#### Activity:
Leaving out the images, return the data below exactly as it is written.

Stored entries
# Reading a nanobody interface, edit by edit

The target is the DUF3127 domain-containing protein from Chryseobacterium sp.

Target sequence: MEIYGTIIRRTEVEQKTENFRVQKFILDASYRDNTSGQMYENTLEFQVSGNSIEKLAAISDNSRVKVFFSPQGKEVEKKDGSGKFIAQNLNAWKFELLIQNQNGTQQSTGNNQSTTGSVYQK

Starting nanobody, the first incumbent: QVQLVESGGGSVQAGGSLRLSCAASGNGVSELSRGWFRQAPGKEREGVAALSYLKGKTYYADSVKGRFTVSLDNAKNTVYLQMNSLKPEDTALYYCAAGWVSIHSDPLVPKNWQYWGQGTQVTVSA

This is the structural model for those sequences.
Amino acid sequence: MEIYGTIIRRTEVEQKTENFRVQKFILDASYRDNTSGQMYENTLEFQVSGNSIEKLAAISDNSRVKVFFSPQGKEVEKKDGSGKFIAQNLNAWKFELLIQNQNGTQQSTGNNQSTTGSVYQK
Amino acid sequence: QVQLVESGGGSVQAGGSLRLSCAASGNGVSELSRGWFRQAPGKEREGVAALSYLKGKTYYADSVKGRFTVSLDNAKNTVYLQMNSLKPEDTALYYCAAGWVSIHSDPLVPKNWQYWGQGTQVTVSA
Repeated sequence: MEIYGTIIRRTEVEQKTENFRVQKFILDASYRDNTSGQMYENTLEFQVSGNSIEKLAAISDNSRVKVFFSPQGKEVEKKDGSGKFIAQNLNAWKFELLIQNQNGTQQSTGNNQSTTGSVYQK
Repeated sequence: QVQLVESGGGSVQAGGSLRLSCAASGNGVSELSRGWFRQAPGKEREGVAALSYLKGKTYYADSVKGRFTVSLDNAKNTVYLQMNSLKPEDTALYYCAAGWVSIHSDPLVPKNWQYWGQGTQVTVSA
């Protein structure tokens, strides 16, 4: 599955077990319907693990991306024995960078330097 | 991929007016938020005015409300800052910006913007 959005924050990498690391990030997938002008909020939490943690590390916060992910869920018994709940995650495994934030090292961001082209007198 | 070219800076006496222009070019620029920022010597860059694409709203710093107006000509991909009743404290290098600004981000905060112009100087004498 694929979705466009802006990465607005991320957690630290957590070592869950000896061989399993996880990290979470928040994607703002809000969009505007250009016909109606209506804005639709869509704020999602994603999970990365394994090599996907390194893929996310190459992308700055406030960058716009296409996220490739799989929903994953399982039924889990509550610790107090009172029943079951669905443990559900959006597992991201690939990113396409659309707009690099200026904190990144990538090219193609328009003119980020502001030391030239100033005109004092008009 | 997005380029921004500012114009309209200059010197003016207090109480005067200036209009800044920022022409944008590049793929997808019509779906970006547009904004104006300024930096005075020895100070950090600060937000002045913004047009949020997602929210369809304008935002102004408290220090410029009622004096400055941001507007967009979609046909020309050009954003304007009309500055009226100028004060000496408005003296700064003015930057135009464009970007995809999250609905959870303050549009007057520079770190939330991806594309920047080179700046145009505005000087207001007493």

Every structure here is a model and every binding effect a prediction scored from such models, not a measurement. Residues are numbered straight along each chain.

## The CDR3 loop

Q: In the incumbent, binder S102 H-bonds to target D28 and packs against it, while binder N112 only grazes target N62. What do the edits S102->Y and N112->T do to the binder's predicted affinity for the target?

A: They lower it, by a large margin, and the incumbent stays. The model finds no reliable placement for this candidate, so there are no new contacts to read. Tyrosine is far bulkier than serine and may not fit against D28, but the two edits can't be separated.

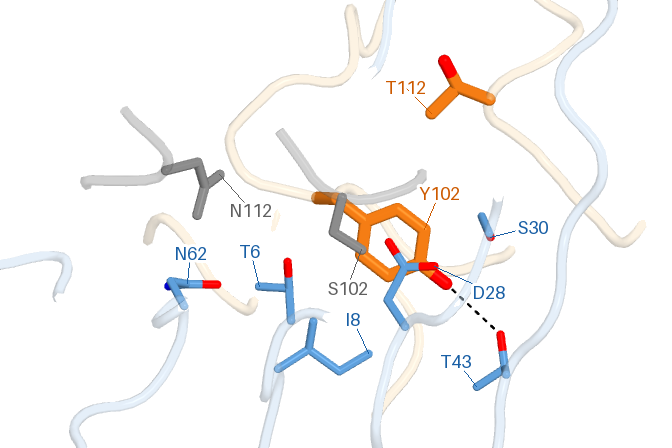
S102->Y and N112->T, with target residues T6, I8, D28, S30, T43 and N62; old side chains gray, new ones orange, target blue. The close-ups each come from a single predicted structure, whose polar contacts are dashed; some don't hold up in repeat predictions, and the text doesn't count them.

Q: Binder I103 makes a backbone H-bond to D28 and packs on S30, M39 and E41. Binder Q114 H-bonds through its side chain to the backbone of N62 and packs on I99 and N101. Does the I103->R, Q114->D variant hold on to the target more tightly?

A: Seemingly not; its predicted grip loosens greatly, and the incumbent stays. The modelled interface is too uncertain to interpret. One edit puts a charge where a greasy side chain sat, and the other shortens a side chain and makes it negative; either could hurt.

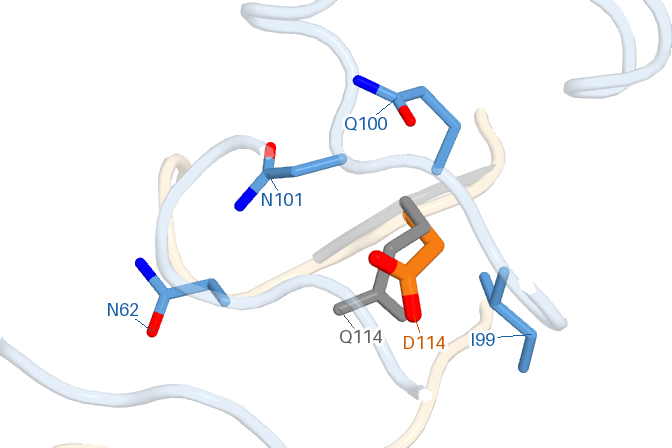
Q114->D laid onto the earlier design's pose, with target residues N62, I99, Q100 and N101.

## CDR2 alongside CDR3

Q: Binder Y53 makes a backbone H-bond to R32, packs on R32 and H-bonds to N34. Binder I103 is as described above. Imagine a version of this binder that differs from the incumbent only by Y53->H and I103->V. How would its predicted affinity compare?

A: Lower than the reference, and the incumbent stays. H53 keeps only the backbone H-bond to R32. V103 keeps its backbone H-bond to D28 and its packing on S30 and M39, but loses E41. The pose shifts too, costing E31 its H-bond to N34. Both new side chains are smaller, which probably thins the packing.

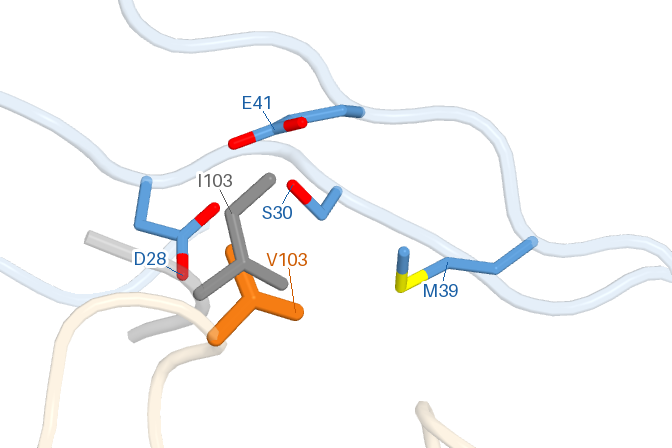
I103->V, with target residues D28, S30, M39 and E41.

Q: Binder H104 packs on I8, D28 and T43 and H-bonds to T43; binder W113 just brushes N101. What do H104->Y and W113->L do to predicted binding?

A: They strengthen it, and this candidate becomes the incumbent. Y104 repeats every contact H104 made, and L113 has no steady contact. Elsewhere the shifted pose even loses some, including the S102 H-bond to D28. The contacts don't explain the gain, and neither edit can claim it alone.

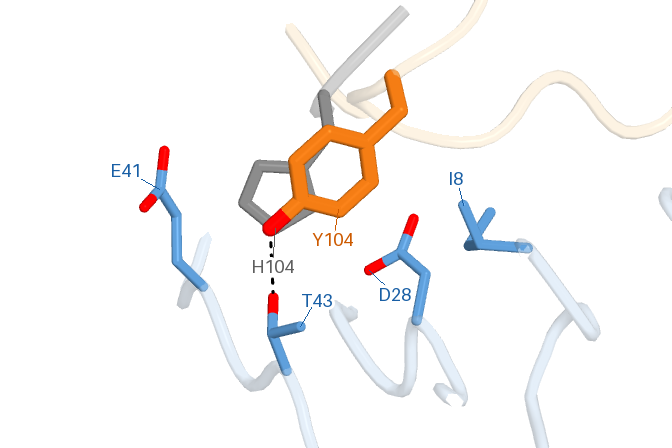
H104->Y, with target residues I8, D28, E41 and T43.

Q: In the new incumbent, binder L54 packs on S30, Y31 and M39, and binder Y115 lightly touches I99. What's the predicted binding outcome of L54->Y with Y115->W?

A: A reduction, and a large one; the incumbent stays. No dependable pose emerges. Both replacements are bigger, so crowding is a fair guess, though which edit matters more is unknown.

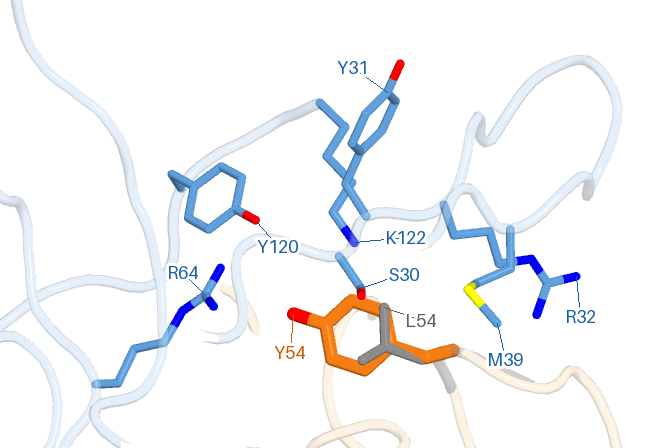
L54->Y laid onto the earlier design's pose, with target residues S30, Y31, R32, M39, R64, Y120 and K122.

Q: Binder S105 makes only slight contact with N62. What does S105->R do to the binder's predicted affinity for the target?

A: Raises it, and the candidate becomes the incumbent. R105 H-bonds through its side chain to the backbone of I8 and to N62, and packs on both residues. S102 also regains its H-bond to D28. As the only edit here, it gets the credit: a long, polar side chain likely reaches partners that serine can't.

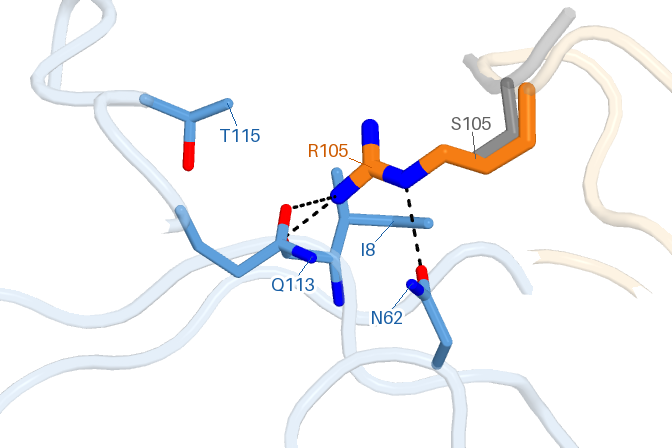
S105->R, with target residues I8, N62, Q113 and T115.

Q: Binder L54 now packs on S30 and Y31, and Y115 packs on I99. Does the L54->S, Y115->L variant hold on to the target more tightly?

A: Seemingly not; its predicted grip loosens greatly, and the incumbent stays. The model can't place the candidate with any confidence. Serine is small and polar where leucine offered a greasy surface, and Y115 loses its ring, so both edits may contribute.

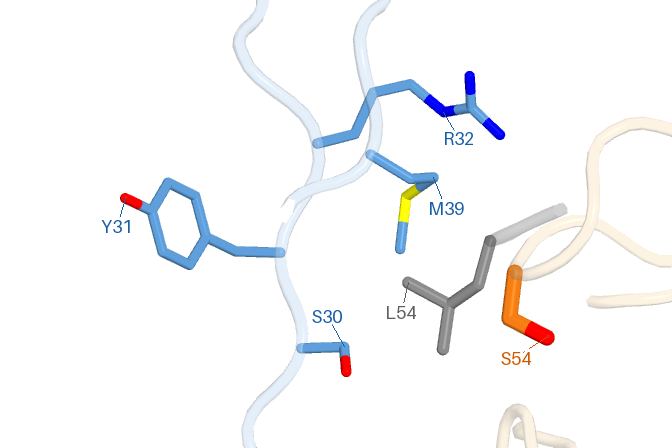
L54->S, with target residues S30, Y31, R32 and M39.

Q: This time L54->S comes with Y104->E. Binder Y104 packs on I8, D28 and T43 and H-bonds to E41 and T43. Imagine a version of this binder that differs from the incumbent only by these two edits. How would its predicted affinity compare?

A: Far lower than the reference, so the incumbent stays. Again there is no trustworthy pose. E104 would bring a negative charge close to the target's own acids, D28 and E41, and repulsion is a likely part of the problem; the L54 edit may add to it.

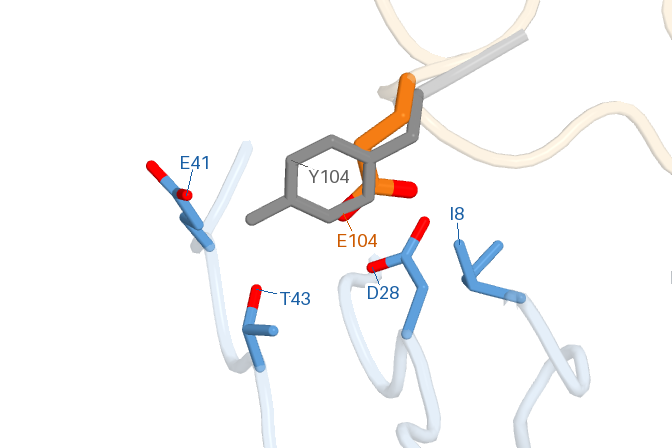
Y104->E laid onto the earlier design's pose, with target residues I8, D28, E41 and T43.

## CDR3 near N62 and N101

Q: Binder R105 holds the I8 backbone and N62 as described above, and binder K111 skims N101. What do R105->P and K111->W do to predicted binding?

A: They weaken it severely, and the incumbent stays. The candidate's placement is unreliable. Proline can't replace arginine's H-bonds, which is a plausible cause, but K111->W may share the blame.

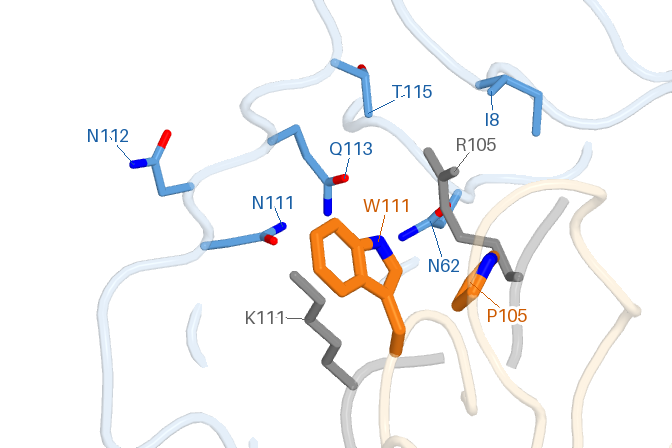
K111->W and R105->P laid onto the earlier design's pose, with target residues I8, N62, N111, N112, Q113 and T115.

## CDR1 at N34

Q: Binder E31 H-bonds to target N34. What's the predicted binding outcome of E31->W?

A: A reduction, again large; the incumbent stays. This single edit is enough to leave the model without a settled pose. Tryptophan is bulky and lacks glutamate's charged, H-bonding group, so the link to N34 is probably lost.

#### Expected answer:
# Reading a nanobody interface, edit by edit

The target is the DUF3127 domain-containing protein from Chryseobacterium sp.

Target sequence: MEIYGTIIRRTEVEQKTENFRVQKFILDASYRDNTSGQMYENTLEFQVSGNSIEKLAAISDNSRVKVFFSPQGKEVEKKDGSGKFIAQNLNAWKFELLIQNQNGTQQSTGNNQSTTGSVYQK

Starting nanobody, the first incumbent: QVQLVESGGGSVQAGGSLRLSCAASGNGVSELSRGWFRQAPGKEREGVAALSYLKGKTYYADSVKGRFTVSLDNAKNTVYLQMNSLKPEDTALYYCAAGWVSIHSDPLVPKNWQYWGQGTQVTVSA

This is the structural model for those sequences.
Amino acid sequence: MEIYGTIIRRTEVEQKTENFRVQKFILDASYRDNTSGQMYENTLEFQVSGNSIEKLAAISDNSRVKVFFSPQGKEVEKKDGSGKFIAQNLNAWKFELLIQNQNGTQQSTGNNQSTTGSVYQK
Amino acid sequence: QVQLVESGGGSVQAGGSLRLSCAASGNGVSELSRGWFRQAPGKEREGVAALSYLKGKTYYADSVKGRFTVSLDNAKNTVYLQMNSLKPEDTALYYCAAGWVSIHSDPLVPKNWQYWGQGTQVTVSA
Repeated sequence: MEIYGTIIRRTEVEQKTENFRVQKFILDASYRDNTSGQMYENTLEFQVSGNSIEKLAAISDNSRVKVFFSPQGKEVEKKDGSGKFIAQNLNAWKFELLIQNQNGTQQSTGNNQSTTGSVYQK
Repeated sequence: QVQLVESGGGSVQAGGSLRLSCAASGNGVSELSRGWFRQAPGKEREGVAALSYLKGKTYYADSVKGRFTVSLDNAKNTVYLQMNSLKPEDTALYYCAAGWVSIHSDPLVPKNWQYWGQGTQVTVSA
């Protein structure tokens, strides 16, 4: 599955077990319907693990991306024995960078330097 | 991929007016938020005015409300800052910006913007 959005924050990498690391990030997938002008909020939490943690590390916060992910869920018994709940995650495994934030090292961001082209007198 | 070219800076006496222009070019620029920022010597860059694409709203710093107006000509991909009743404290290098600004981000905060112009100087004498 694929979705466009802006990465607005991320957690630290957590070592869950000896061989399993996880990290979470928040994607703002809000969009505007250009016909109606209506804005639709869509704020999602994603999970990365394994090599996907390194893929996310190459992308700055406030960058716009296409996220490739799989929903994953399982039924889990509550610790107090009172029943079951669905443990559900959006597992991201690939990113396409659309707009690099200026904190990144990538090219193609328009003119980020502001030391030239100033005109004092008009 | 997005380029921004500012114009309209200059010197003016207090109480005067200036209009800044920022022409944008590049793929997808019509779906970006547009904004104006300024930096005075020895100070950090600060937000002045913004047009949020997602929210369809304008935002102004408290220090410029009622004096400055941001507007967009979609046909020309050009954003304007009309500055009226100028004060000496408005003296700064003015930057135009464009970007995809999250609905959870303050549009007057520079770190939330991806594309920047080179700046145009505005000087207001007493």

Every structure here is a model and every binding effect a prediction scored from such models, not a measurement. Residues are numbered straight along each chain.

## The CDR3 loop

Q: In the incumbent, binder S102 H-bonds to target D28 and packs against it, while binder N112 only grazes target N62. What do the edits S102->Y and N112->T do to the binder's predicted affinity for the target?

A: They lower it, by a large margin, and the incumbent stays. The model finds no reliable placement for this candidate, so there are no new contacts to read. Tyrosine is far bulkier than serine and may not fit against D28, but the two edits can't be separated.

S102->Y and N112->T, with target residues T6, I8, D28, S30, T43 and N62; old side chains gray, new ones orange, target blue. The close-ups each come from a single predicted structure, whose polar contacts are dashed; some don't hold up in repeat predictions, and the text doesn't count them.

Q: Binder I103 makes a backbone H-bond to D28 and packs on S30, M39 and E41. Binder Q114 H-bonds through its side chain to the backbone of N62 and packs on I99 and N101. Does the I103->R, Q114->D variant hold on to the target more tightly?

A: Seemingly not; its predicted grip loosens greatly, and the incumbent stays. The modelled interface is too uncertain to interpret. One edit puts a charge where a greasy side chain sat, and the other shortens a side chain and makes it negative; either could hurt.

Q114->D laid onto the earlier design's pose, with target residues N62, I99, Q100 and N101.

## CDR2 alongside CDR3

Q: Binder Y53 makes a backbone H-bond to R32, packs on R32 and H-bonds to N34. Binder I103 is as described above. Imagine a version of this binder that differs from the incumbent only by Y53->H and I103->V. How would its predicted affinity compare?

A: Lower than the reference, and the incumbent stays. H53 keeps only the backbone H-bond to R32. V103 keeps its backbone H-bond to D28 and its packing on S30 and M39, but loses E41. The pose shifts too, costing E31 its H-bond to N34. Both new side chains are smaller, which probably thins the packing.

I103->V, with target residues D28, S30, M39 and E41.

Q: Binder H104 packs on I8, D28 and T43 and H-bonds to T43; binder W113 just brushes N101. What do H104->Y and W113->L do to predicted binding?

A: They strengthen it, and this candidate becomes the incumbent. Y104 repeats every contact H104 made, and L113 has no steady contact. Elsewhere the shifted pose even loses some, including the S102 H-bond to D28. The contacts don't explain the gain, and neither edit can claim it alone.

H104->Y, with target residues I8, D28, E41 and T43.

Q: In the new incumbent, binder L54 packs on S30, Y31 and M39, and binder Y115 lightly touches I99. What's the predicted binding outcome of L54->Y with Y115->W?

A: A reduction, and a large one; the incumbent stays. No dependable pose emerges. Both replacements are bigger, so crowding is a fair guess, though which edit matters more is unknown.

L54->Y laid onto the earlier design's pose, with target residues S30, Y31, R32, M39, R64, Y120 and K122.

Q: Binder S105 makes only slight contact with N62. What does S105->R do to the binder's predicted affinity for the target?

A: Raises it, and the candidate becomes the incumbent. R105 H-bonds through its side chain to the backbone of I8 and to N62, and packs on both residues. S102 also regains its H-bond to D28. As the only edit here, it gets the credit: a long, polar side chain likely reaches partners that serine can't.

S105->R, with target residues I8, N62, Q113 and T115.

Q: Binder L54 now packs on S30 and Y31, and Y115 packs on I99. Does the L54->S, Y115->L variant hold on to the target more tightly?

A: Seemingly not; its predicted grip loosens greatly, and the incumbent stays. The model can't place the candidate with any confidence. Serine is small and polar where leucine offered a greasy surface, and Y115 loses its ring, so both edits may contribute.

L54->S, with target residues S30, Y31, R32 and M39.

Q: This time L54->S comes with Y104->E. Binder Y104 packs on I8, D28 and T43 and H-bonds to E41 and T43. Imagine a version of this binder that differs from the incumbent only by these two edits. How would its predicted affinity compare?

A: Far lower than the reference, so the incumbent stays. Again there is no trustworthy pose. E104 would bring a negative charge close to the target's own acids, D28 and E41, and repulsion is a likely part of the problem; the L54 edit may add to it.

Y104->E laid onto the earlier design's pose, with target residues I8, D28, E41 and T43.

## CDR3 near N62 and N101

Q: Binder R105 holds the I8 backbone and N62 as described above, and binder K111 skims N101. What do R105->P and K111->W do to predicted binding?

A: They weaken it severely, and the incumbent stays. The candidate's placement is unreliable. Proline can't replace arginine's H-bonds, which is a plausible cause, but K111->W may share the blame.

K111->W and R105->P laid onto the earlier design's pose, with target residues I8, N62, N111, N112, Q113 and T115.

## CDR1 at N34

Q: Binder E31 H-bonds to target N34. What's the predicted binding outcome of E31->W?

A: A reduction, again large; the incumbent stays. This single edit is enough to leave the model without a settled pose. Tryptophan is bulky and lacks glutamate's charged, H-bonding group, so the link to N34 is probably lost.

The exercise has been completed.